Dataset content -
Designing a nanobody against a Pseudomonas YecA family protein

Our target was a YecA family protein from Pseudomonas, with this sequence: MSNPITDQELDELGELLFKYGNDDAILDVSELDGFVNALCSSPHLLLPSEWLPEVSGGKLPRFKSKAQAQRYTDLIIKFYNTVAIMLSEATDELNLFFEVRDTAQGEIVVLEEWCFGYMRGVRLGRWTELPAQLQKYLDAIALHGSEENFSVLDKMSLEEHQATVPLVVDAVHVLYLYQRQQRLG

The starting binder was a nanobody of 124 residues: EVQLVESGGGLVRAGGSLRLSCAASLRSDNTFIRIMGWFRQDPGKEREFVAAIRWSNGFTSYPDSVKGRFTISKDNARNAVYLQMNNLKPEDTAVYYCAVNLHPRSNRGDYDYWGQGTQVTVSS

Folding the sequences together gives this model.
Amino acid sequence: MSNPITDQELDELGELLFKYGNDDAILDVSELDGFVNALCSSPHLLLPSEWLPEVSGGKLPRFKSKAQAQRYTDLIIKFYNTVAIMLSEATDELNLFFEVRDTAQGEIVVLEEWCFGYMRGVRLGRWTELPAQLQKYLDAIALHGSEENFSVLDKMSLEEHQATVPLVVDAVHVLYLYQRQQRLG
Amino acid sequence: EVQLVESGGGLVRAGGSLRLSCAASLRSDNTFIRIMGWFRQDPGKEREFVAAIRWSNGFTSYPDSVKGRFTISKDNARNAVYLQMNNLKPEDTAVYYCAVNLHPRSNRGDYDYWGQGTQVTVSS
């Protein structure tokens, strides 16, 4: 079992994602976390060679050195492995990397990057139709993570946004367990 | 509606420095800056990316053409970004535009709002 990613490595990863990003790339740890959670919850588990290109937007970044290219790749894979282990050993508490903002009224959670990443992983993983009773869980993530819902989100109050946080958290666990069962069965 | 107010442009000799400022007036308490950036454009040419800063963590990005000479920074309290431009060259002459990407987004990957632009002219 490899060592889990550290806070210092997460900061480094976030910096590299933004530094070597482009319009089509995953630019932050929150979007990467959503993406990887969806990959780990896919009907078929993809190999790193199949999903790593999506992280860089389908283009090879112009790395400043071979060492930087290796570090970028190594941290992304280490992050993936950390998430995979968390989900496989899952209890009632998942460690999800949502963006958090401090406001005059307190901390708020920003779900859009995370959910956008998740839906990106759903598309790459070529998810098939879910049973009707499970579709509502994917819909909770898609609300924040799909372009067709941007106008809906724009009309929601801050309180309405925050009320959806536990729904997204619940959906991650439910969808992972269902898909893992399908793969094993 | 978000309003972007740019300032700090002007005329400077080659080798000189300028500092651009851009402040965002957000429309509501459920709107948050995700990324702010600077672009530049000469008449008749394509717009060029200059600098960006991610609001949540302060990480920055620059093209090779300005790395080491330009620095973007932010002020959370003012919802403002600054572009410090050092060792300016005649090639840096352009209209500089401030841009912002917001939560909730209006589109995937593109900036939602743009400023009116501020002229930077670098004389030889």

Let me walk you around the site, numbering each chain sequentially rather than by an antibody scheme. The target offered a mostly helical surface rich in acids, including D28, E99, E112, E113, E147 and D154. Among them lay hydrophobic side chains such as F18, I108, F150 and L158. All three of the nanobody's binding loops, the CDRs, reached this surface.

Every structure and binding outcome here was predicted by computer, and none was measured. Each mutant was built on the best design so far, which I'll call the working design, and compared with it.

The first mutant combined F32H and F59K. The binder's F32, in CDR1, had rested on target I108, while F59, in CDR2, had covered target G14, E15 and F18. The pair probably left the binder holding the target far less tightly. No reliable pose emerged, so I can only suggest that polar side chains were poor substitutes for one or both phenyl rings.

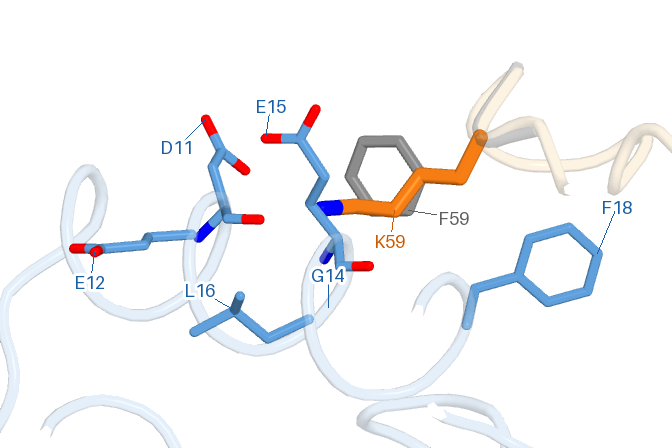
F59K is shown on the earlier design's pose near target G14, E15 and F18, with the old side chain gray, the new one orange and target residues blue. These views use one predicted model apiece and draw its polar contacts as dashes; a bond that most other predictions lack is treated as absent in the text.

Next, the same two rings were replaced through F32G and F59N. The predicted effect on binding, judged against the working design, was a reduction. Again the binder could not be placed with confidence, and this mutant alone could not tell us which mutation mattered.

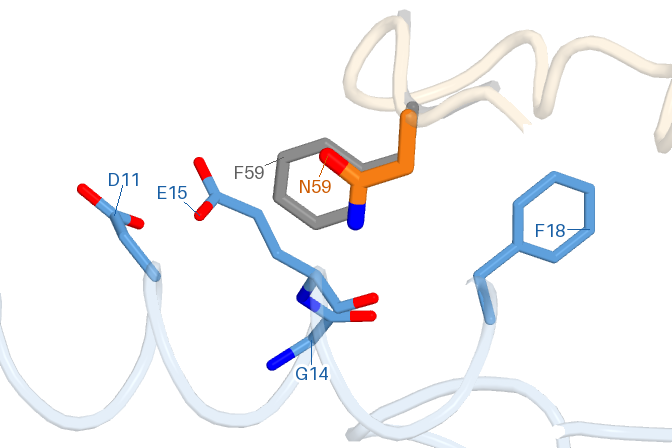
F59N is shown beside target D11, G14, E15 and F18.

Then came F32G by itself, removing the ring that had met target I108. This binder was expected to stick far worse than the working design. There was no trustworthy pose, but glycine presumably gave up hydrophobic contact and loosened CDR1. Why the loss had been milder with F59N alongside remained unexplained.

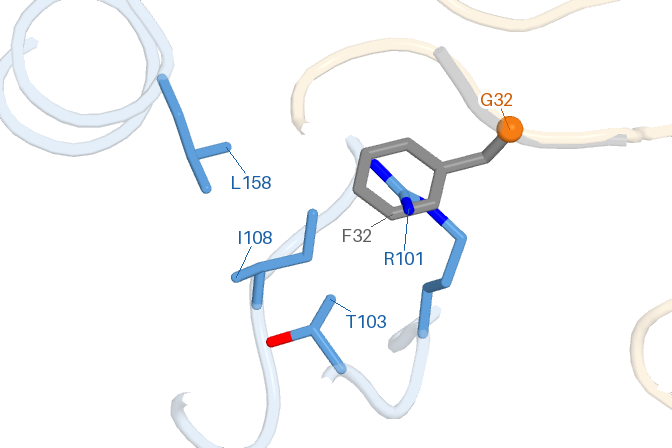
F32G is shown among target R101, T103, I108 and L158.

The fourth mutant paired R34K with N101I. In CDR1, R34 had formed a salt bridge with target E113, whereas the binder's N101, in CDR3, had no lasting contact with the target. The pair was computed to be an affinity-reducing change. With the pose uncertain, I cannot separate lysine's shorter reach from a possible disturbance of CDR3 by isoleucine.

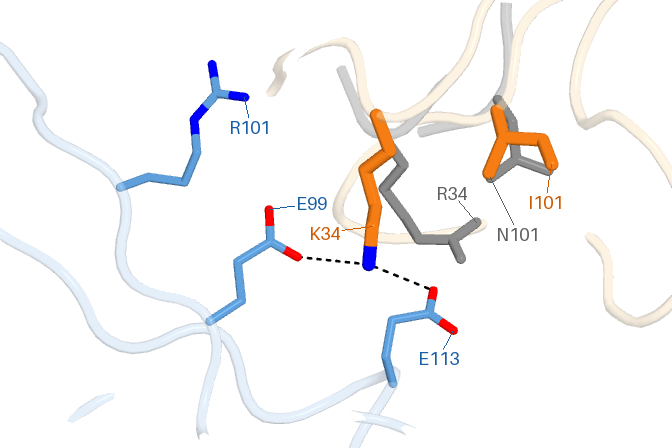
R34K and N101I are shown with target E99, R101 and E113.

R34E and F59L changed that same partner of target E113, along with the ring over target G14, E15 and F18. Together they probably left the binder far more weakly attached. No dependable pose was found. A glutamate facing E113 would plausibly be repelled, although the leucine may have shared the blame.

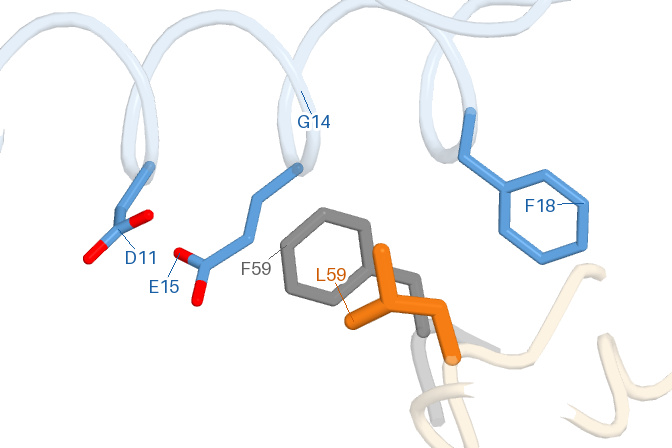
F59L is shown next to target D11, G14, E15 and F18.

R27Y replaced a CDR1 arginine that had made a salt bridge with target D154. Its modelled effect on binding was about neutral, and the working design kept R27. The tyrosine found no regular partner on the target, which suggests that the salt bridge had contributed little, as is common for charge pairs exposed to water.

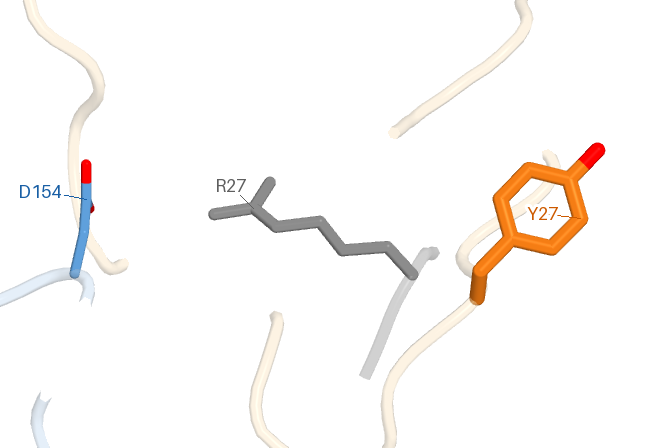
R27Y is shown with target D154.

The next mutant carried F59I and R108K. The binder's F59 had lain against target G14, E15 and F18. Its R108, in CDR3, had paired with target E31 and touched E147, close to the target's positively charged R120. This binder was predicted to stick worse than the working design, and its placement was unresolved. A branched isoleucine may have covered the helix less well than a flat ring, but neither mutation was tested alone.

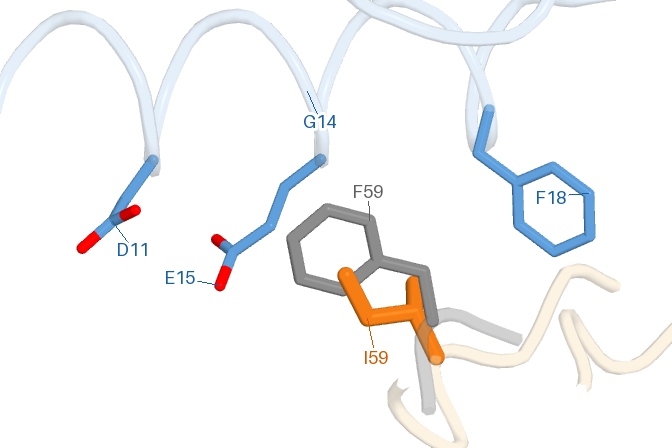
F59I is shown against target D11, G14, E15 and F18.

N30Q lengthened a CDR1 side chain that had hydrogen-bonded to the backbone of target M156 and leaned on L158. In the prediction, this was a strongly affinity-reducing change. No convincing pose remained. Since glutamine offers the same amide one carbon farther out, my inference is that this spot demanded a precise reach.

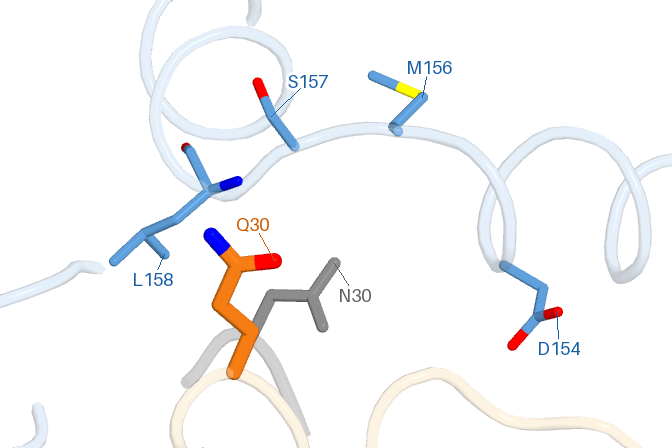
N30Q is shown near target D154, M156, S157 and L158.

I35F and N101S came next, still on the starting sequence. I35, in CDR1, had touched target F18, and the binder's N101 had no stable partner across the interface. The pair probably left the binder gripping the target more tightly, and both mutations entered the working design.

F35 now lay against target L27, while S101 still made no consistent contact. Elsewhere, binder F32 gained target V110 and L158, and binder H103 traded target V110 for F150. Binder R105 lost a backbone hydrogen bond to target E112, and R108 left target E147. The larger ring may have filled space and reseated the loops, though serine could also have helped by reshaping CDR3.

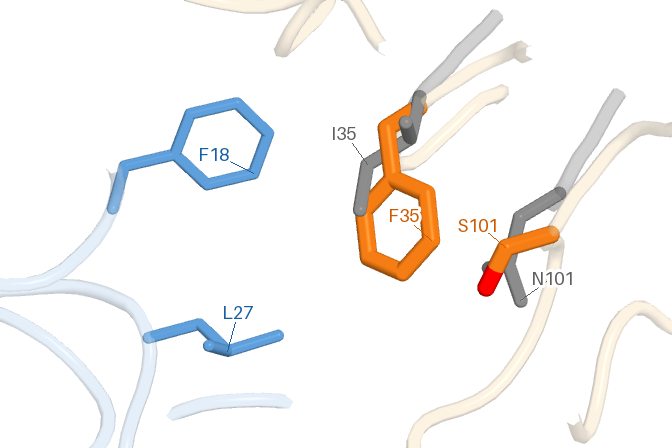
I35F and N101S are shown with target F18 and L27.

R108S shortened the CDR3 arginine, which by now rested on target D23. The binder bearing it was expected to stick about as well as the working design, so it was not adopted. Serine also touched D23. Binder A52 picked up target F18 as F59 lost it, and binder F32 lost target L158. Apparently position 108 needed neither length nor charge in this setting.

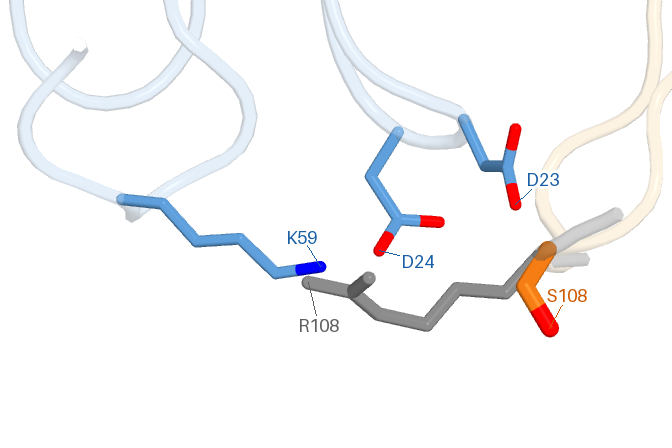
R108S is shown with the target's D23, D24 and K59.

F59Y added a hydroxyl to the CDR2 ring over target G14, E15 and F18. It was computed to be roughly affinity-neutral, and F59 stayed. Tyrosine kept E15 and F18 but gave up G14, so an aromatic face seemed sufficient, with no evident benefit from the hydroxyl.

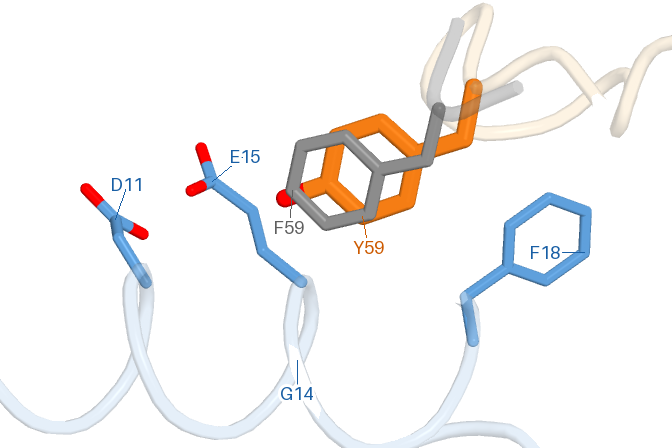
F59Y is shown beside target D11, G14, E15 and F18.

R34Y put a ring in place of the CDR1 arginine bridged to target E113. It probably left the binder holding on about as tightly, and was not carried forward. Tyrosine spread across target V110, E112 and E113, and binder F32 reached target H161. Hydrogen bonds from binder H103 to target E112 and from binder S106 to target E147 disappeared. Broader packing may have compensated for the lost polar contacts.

What the exercise asks -
The material above holds pictures; leave them out and set down exactly the lines from the line with "Every structure and" to the line with "F32G is shown", both included.

Solution to the problem -
Every structure and binding outcome here was predicted by computer, and none was measured. Each mutant was built on the best design so far, which I'll call the working design, and compared with it.

The first mutant combined F32H and F59K. The binder's F32, in CDR1, had rested on target I108, while F59, in CDR2, had covered target G14, E15 and F18. The pair probably left the binder holding the target far less tightly. No reliable pose emerged, so I can only suggest that polar side chains were poor substitutes for one or both phenyl rings.

F59K is shown on the earlier design's pose near target G14, E15 and F18, with the old side chain gray, the new one orange and target residues blue. These views use one predicted model apiece and draw its polar contacts as dashes; a bond that most other predictions lack is treated as absent in the text.

Next, the same two rings were replaced through F32G and F59N. The predicted effect on binding, judged against the working design, was a reduction. Again the binder could not be placed with confidence, and this mutant alone could not tell us which mutation mattered.

F59N is shown beside target D11, G14, E15 and F18.

Then came F32G by itself, removing the ring that had met target I108. This binder was expected to stick far worse than the working design. There was no trustworthy pose, but glycine presumably gave up hydrophobic contact and loosened CDR1. Why the loss had been milder with F59N alongside remained unexplained.

F32G is shown among target R101, T103, I108 and L158.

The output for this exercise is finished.